> ACTIVITY:
Make an exact copy of the records, leaving out the images.

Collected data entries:
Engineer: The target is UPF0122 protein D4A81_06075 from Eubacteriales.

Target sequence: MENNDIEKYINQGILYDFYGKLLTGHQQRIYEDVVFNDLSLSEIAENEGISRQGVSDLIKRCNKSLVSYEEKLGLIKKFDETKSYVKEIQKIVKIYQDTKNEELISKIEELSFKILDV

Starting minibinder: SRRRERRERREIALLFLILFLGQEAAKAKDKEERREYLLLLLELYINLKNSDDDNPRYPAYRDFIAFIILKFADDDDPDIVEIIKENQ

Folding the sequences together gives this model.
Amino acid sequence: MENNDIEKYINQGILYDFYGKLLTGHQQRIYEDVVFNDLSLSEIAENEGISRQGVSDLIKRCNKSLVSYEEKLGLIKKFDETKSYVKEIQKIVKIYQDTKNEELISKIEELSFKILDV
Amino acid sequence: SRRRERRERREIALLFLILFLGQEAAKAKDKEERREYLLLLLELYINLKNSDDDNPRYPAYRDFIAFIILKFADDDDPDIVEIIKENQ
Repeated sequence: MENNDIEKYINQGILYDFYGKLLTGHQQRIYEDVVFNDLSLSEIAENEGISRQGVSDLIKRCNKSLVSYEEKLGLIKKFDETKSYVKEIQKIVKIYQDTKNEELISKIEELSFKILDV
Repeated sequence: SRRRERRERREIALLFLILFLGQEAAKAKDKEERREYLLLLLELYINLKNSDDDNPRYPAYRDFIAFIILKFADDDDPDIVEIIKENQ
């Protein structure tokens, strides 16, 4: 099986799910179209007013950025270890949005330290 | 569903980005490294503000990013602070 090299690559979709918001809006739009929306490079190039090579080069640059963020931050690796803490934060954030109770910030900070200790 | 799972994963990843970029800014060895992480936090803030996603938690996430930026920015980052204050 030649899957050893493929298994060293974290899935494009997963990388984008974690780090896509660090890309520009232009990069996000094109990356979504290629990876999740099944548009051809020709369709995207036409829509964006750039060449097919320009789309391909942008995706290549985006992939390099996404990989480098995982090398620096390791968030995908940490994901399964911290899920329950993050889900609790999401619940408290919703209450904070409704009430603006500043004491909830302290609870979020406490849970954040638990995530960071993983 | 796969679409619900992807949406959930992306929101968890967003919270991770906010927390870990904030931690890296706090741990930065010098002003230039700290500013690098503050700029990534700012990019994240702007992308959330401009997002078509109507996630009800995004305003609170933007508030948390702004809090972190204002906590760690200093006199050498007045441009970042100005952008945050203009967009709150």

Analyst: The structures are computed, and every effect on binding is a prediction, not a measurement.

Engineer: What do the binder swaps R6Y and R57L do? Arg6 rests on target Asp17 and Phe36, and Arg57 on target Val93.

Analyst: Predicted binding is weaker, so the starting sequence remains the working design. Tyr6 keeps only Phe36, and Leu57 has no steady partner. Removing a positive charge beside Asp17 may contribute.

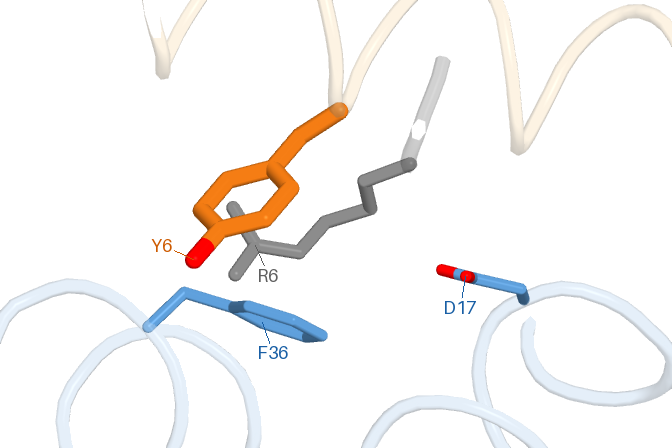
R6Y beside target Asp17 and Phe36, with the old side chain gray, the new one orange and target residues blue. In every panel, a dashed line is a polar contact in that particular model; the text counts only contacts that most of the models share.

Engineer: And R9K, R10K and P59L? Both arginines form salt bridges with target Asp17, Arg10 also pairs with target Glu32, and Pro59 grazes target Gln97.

> SOLUTION FOR THIS PROBLEM:
Engineer: The target is UPF0122 protein D4A81_06075 from Eubacteriales.

Target sequence: MENNDIEKYINQGILYDFYGKLLTGHQQRIYEDVVFNDLSLSEIAENEGISRQGVSDLIKRCNKSLVSYEEKLGLIKKFDETKSYVKEIQKIVKIYQDTKNEELISKIEELSFKILDV

Starting minibinder: SRRRERRERREIALLFLILFLGQEAAKAKDKEERREYLLLLLELYINLKNSDDDNPRYPAYRDFIAFIILKFADDDDPDIVEIIKENQ

Folding the sequences together gives this model.
Amino acid sequence: MENNDIEKYINQGILYDFYGKLLTGHQQRIYEDVVFNDLSLSEIAENEGISRQGVSDLIKRCNKSLVSYEEKLGLIKKFDETKSYVKEIQKIVKIYQDTKNEELISKIEELSFKILDV
Amino acid sequence: SRRRERRERREIALLFLILFLGQEAAKAKDKEERREYLLLLLELYINLKNSDDDNPRYPAYRDFIAFIILKFADDDDPDIVEIIKENQ
Repeated sequence: MENNDIEKYINQGILYDFYGKLLTGHQQRIYEDVVFNDLSLSEIAENEGISRQGVSDLIKRCNKSLVSYEEKLGLIKKFDETKSYVKEIQKIVKIYQDTKNEELISKIEELSFKILDV
Repeated sequence: SRRRERRERREIALLFLILFLGQEAAKAKDKEERREYLLLLLELYINLKNSDDDNPRYPAYRDFIAFIILKFADDDDPDIVEIIKENQ
């Protein structure tokens, strides 16, 4: 099986799910179209007013950025270890949005330290 | 569903980005490294503000990013602070 090299690559979709918001809006739009929306490079190039090579080069640059963020931050690796803490934060954030109770910030900070200790 | 799972994963990843970029800014060895992480936090803030996603938690996430930026920015980052204050 030649899957050893493929298994060293974290899935494009997963990388984008974690780090896509660090890309520009232009990069996000094109990356979504290629990876999740099944548009051809020709369709995207036409829509964006750039060449097919320009789309391909942008995706290549985006992939390099996404990989480098995982090398620096390791968030995908940490994901399964911290899920329950993050889900609790999401619940408290919703209450904070409704009430603006500043004491909830302290609870979020406490849970954040638990995530960071993983 | 796969679409619900992807949406959930992306929101968890967003919270991770906010927390870990904030931690890296706090741990930065010098002003230039700290500013690098503050700029990534700012990019994240702007992308959330401009997002078509109507996630009800995004305003609170933007508030948390702004809090972190204002906590760690200093006199050498007045441009970042100005952008945050203009967009709150």

Analyst: The structures are computed, and every effect on binding is a prediction, not a measurement.

Engineer: What do the binder swaps R6Y and R57L do? Arg6 rests on target Asp17 and Phe36, and Arg57 on target Val93.

Analyst: Predicted binding is weaker, so the starting sequence remains the working design. Tyr6 keeps only Phe36, and Leu57 has no steady partner. Removing a positive charge beside Asp17 may contribute.

R6Y beside target Asp17 and Phe36, with the old side chain gray, the new one orange and target residues blue. In every panel, a dashed line is a polar contact in that particular model; the text counts only contacts that most of the models share.

Engineer: And R9K, R10K and P59L? Both arginines form salt bridges with target Asp17, Arg10 also pairs with target Glu32, and Pro59 grazes target Gln97.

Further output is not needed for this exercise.